Your assignment
When the word "factor" appears in a line of the data below, list that line.

Records for processing
++++++++++++++++++++

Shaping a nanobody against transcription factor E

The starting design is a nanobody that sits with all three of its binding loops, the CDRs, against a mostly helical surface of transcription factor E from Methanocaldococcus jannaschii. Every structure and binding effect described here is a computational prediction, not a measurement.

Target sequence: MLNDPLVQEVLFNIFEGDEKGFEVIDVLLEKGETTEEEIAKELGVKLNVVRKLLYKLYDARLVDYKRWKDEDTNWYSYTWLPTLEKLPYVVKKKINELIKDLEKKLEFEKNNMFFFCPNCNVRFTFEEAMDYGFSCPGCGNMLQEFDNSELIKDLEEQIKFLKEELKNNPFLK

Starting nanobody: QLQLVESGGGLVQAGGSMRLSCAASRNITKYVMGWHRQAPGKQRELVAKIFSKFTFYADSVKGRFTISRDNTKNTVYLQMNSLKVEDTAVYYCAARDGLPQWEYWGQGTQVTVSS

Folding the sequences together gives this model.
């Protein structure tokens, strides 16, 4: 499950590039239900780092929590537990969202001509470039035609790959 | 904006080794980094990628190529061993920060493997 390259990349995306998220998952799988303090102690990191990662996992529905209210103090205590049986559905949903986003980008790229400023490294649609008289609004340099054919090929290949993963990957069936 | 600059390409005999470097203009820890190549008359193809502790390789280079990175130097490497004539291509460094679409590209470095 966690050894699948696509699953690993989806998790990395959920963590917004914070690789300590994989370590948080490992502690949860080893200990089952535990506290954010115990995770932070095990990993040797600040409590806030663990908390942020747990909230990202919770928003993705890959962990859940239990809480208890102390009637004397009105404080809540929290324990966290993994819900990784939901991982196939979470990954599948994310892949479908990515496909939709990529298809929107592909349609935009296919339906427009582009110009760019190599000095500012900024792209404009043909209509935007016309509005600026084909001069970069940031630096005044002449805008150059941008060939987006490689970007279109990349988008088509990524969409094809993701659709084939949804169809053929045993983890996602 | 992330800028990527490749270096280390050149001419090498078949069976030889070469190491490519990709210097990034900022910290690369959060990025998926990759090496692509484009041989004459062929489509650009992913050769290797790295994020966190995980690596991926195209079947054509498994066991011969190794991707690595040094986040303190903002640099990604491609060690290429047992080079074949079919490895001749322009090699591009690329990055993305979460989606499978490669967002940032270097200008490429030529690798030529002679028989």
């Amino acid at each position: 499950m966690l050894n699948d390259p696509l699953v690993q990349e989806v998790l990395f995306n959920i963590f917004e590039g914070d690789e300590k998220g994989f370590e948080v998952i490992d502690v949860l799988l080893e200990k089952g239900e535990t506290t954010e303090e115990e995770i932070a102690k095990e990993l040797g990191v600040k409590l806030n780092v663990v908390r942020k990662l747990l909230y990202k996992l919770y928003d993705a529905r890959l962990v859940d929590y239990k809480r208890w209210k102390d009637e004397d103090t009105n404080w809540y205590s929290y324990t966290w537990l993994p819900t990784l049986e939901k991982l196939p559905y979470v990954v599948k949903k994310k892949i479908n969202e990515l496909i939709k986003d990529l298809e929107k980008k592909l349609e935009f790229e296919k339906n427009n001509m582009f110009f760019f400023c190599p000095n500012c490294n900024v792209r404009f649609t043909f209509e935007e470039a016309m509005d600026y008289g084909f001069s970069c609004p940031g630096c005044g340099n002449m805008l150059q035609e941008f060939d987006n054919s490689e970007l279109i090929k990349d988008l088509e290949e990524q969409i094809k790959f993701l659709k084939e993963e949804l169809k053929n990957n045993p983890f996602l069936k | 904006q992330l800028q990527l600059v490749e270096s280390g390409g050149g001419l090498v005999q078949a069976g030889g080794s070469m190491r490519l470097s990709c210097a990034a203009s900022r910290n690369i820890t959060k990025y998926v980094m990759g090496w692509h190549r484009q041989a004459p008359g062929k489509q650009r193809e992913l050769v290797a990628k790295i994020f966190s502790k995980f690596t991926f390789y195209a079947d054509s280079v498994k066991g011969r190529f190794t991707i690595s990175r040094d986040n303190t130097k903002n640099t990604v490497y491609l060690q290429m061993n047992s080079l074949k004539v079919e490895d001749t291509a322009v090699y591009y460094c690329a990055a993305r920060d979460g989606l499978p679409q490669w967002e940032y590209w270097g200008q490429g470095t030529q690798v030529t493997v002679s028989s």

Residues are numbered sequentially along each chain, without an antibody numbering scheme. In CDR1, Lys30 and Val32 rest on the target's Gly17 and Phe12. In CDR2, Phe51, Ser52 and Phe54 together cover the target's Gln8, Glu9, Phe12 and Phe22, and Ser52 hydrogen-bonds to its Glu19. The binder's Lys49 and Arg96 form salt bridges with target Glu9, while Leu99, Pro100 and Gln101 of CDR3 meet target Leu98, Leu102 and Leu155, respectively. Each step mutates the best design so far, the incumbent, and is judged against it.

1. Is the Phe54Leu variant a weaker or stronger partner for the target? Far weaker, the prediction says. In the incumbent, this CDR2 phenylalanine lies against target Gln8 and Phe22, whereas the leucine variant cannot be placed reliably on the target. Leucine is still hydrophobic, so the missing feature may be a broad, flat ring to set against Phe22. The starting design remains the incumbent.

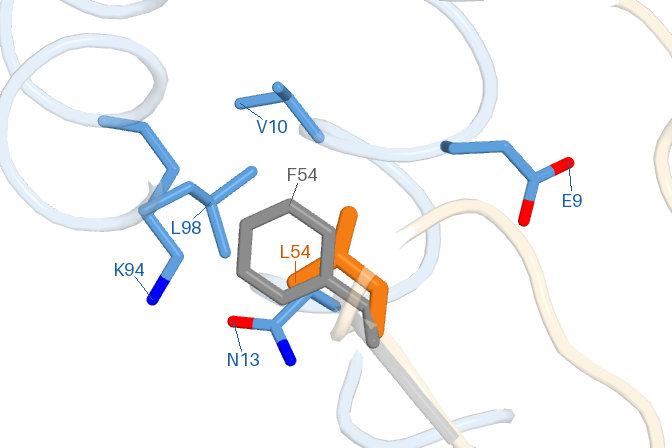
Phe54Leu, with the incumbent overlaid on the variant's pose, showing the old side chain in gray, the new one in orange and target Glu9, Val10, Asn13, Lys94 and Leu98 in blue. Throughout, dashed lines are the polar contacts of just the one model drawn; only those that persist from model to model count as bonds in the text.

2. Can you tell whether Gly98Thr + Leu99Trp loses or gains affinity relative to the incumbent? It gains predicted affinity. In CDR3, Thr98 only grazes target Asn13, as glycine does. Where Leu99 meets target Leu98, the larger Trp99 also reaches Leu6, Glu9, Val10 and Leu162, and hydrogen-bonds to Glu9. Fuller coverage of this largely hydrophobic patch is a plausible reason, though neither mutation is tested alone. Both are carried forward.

++++++++++++++++++++

Answer space
Shaping a nanobody against transcription factor E
The starting design is a nanobody that sits with all three of its binding loops, the CDRs, against a mostly helical surface of transcription factor E from Methanocaldococcus jannaschii. Every structure and binding effect described here is a computational prediction, not a measurement.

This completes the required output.